Kurs dolar AS sempat menguat kemarin, karena kekhawatiran pasar terhadap gejolak perbankan dan prospek ekonomi telah memicu aksi risk-off. Namun, optimisme kembali menyeruak dalam perdagangan hari ini.
Saat berita ditulis pada awal sesi New York, EUR/USD telah mencetak level tertinggi harian pada 1.1095 dan GBP/USD kembali menguji ambang 1.2500. Padahal, tidak ada kabar baru berdampak besar apa pun dari Inggris dan Uni Eropa.
“Terlepas dari penurunan ekspektasi suku bunga terminal Bank Sentral karena (adanya) kekhawatiran atas stabilitas keuangan lintas Atlantik, pound telah hampir memulihkan semua penurunan kemarin, karena para trader FX berupaya melepas dolar hari ini,” ujar Simon Harvey, kepala analisis FX di Monex Europe, “Saya pikir apa yang kita lihat saat ini hanyalah aksi pasar keluar dari dolar dan mengurangi posisi long yang dibuat kemarin.”
Stuart Cole, kepala ekonom makro di Equiti Capital, berpendapat bahwa pasar merasa lebih tenang setelah memahami bahwa krisis perbankan tidak akan meluas. Sementara itu, positifnya kinerja keuangan beberapa perusahaan teknologi AS turut membantu meredakan kekhawatiran atas masa depan ekonomi negara adidaya ini.
“Puncak dari semua ini adalah sejumlah penurunan dalam permintaan untuk aset-aset safe haven seperti dolar, (sehingga) menguntungkan (mata uang) seperti sterling,” kata Cole.
Francesco Pesole, pakar strategi forex di ING, sependapat. Katanya, “Euro dan pound terus bergerak serentak tanpa (adanya) penggerak yang jelas untuk mendukung divergensi antara kedua mata uang saat ini, karena sebagian besar berita datang dari AS dan sisi dolar.”

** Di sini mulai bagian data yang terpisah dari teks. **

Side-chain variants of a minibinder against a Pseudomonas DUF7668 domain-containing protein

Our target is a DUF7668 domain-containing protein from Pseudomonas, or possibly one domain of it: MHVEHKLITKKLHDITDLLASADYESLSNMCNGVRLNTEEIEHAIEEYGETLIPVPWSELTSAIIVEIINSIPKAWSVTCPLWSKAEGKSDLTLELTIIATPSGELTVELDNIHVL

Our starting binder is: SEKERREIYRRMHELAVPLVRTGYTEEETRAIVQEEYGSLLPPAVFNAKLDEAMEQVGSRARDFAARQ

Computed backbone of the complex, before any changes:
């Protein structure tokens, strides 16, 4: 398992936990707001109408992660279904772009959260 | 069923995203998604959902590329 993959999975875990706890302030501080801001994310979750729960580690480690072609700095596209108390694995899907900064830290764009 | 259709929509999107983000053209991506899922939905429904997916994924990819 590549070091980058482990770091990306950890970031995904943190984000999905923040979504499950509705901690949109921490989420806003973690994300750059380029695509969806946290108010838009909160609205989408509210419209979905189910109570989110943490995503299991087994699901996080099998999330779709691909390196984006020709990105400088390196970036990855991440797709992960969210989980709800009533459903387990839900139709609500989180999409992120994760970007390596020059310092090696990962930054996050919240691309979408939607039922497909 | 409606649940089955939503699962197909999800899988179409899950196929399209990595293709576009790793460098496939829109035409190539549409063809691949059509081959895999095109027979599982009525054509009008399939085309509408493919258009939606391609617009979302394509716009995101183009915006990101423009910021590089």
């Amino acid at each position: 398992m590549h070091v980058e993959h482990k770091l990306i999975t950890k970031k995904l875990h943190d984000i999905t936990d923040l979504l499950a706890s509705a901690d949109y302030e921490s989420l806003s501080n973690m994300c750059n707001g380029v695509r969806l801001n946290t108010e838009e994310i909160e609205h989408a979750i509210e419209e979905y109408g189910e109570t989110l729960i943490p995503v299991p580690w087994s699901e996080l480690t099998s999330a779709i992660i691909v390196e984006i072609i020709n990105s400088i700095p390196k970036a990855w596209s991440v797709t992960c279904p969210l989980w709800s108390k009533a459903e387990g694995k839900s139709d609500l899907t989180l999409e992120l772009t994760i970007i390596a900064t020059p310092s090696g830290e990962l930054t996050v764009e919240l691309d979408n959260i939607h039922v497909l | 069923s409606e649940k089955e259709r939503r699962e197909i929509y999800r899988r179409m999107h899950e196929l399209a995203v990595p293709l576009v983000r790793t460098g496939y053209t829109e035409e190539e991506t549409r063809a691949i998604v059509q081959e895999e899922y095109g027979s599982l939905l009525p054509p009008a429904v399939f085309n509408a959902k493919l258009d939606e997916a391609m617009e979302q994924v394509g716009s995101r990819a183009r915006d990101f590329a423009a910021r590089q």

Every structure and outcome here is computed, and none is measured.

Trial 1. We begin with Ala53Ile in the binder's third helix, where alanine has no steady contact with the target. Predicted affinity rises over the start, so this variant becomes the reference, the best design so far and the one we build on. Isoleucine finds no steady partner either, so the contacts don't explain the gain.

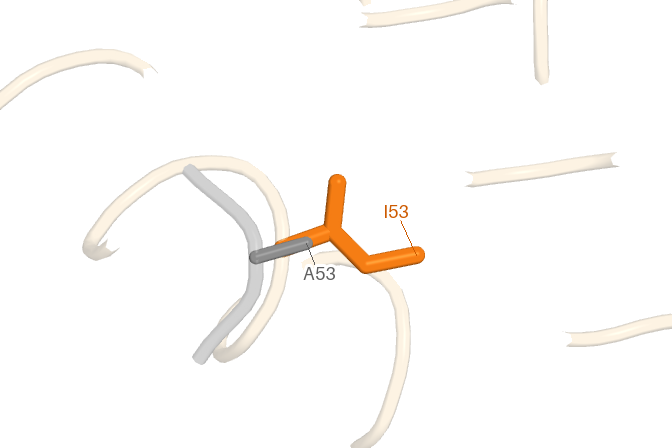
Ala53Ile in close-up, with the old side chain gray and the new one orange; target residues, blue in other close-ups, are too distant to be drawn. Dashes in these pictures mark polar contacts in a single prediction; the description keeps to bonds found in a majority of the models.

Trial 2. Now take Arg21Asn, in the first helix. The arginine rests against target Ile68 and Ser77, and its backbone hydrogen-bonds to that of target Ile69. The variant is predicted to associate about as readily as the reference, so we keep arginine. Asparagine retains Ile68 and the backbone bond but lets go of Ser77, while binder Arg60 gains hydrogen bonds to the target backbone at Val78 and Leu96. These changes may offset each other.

Para pelaku pasar saat ini juga memiliki ekspektasi suku bunga yang lebih tinggi untuk Inggris dan Zona Euro daripada Amerika Serikat. Pasalnya, tekanan inflasi di kedua kawasan itu relatif lebih tinggi daripada negeri Paman Sam dan mungkin membutuhkan kenaikan suku bunga lanjutan dalam kurun waktu yang lebih lama.